### [Extracted material]
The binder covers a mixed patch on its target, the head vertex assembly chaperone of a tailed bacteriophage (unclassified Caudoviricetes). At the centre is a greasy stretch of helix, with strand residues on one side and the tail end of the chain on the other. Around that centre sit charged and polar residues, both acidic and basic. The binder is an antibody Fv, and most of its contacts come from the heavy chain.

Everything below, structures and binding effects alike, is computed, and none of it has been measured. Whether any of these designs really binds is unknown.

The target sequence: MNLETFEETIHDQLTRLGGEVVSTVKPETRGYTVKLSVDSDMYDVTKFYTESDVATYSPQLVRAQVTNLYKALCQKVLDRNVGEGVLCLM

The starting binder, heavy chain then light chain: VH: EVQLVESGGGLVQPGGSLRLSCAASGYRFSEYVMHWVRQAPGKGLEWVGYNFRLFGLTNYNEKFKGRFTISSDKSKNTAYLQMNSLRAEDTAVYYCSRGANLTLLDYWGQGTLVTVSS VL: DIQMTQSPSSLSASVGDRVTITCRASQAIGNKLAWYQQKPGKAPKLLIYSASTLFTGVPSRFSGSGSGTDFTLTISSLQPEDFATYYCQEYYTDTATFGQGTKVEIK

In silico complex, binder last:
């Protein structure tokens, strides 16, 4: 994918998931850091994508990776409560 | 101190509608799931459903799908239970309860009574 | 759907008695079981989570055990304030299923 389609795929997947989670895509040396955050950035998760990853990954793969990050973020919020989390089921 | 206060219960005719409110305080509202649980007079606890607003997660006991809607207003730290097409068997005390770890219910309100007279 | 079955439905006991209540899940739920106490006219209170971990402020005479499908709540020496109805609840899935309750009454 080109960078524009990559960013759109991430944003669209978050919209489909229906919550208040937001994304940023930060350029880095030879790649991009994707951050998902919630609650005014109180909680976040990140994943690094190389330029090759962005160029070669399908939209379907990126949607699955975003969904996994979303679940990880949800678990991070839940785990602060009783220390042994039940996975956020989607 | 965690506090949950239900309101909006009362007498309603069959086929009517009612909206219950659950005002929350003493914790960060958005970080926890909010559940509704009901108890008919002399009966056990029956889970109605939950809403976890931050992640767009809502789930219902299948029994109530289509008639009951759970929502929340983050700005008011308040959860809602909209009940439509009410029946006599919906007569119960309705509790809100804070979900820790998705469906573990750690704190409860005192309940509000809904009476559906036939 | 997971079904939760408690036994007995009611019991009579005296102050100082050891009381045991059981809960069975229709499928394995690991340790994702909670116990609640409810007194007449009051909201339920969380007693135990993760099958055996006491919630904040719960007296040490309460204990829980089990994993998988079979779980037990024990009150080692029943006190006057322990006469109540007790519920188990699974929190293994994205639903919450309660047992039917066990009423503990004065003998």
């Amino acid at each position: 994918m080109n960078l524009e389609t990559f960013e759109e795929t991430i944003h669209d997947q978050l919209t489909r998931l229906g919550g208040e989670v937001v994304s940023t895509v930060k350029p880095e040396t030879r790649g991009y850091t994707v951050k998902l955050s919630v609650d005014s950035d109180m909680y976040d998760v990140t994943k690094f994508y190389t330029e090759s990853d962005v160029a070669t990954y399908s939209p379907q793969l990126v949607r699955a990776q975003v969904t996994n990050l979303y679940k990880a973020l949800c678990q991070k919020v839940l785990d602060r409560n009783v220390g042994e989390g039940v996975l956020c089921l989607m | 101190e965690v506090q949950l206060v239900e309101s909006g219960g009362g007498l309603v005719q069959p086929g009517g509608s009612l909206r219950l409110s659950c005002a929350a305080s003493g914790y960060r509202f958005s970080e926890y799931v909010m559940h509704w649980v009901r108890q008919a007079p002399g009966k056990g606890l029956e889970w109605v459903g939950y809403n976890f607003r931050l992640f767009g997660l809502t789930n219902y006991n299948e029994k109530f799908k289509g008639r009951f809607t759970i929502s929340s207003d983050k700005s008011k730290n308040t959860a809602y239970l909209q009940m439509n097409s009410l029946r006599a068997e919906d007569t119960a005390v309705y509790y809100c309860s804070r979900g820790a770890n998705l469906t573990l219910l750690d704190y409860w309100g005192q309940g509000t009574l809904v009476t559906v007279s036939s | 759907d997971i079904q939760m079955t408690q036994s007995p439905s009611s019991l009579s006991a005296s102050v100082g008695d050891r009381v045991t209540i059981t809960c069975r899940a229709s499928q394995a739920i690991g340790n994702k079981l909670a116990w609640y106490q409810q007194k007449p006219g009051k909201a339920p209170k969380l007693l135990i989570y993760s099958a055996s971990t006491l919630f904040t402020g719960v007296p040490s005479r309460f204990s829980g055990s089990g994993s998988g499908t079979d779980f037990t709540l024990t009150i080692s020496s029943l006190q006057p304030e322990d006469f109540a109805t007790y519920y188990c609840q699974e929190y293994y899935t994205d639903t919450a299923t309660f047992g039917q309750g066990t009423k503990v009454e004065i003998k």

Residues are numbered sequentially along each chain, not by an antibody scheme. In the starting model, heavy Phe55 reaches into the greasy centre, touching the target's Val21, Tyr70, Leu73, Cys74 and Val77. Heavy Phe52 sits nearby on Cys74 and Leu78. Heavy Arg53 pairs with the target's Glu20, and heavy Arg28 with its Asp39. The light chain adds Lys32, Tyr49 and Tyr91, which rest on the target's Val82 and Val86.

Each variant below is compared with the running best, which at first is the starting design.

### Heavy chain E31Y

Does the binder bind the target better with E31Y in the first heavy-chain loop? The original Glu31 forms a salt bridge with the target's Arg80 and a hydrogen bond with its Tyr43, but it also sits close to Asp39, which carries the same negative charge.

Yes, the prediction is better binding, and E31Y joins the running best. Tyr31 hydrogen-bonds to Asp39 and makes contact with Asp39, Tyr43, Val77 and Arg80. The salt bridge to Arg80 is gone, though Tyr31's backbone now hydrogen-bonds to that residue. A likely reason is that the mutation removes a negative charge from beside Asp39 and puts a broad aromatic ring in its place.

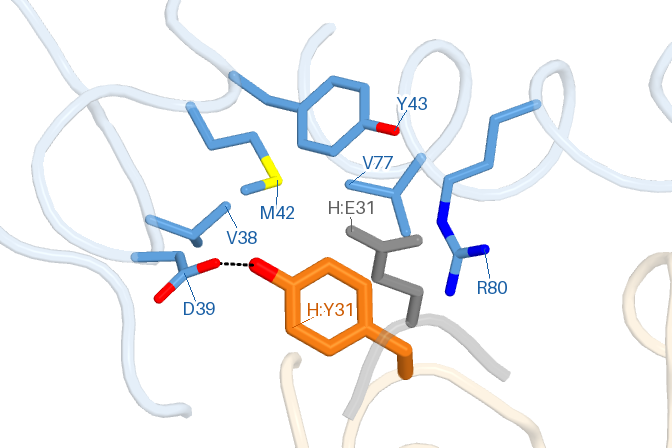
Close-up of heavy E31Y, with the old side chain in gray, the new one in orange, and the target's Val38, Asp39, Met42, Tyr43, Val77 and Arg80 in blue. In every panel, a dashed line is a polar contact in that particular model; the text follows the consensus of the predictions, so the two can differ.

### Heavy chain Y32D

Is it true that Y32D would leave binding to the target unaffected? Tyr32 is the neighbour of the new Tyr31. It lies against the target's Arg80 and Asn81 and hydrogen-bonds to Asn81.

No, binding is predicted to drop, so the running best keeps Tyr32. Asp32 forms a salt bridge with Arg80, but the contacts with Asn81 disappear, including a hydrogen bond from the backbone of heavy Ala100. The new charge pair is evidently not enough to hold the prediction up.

### [Assignment]
Search the data above for the word "below". Copy each line it is in.

### [Reply]
Everything below, structures and binding effects alike, is computed, and none of it has been measured. Whether any of these designs really binds is unknown.
Each variant below is compared with the running best, which at first is the starting design.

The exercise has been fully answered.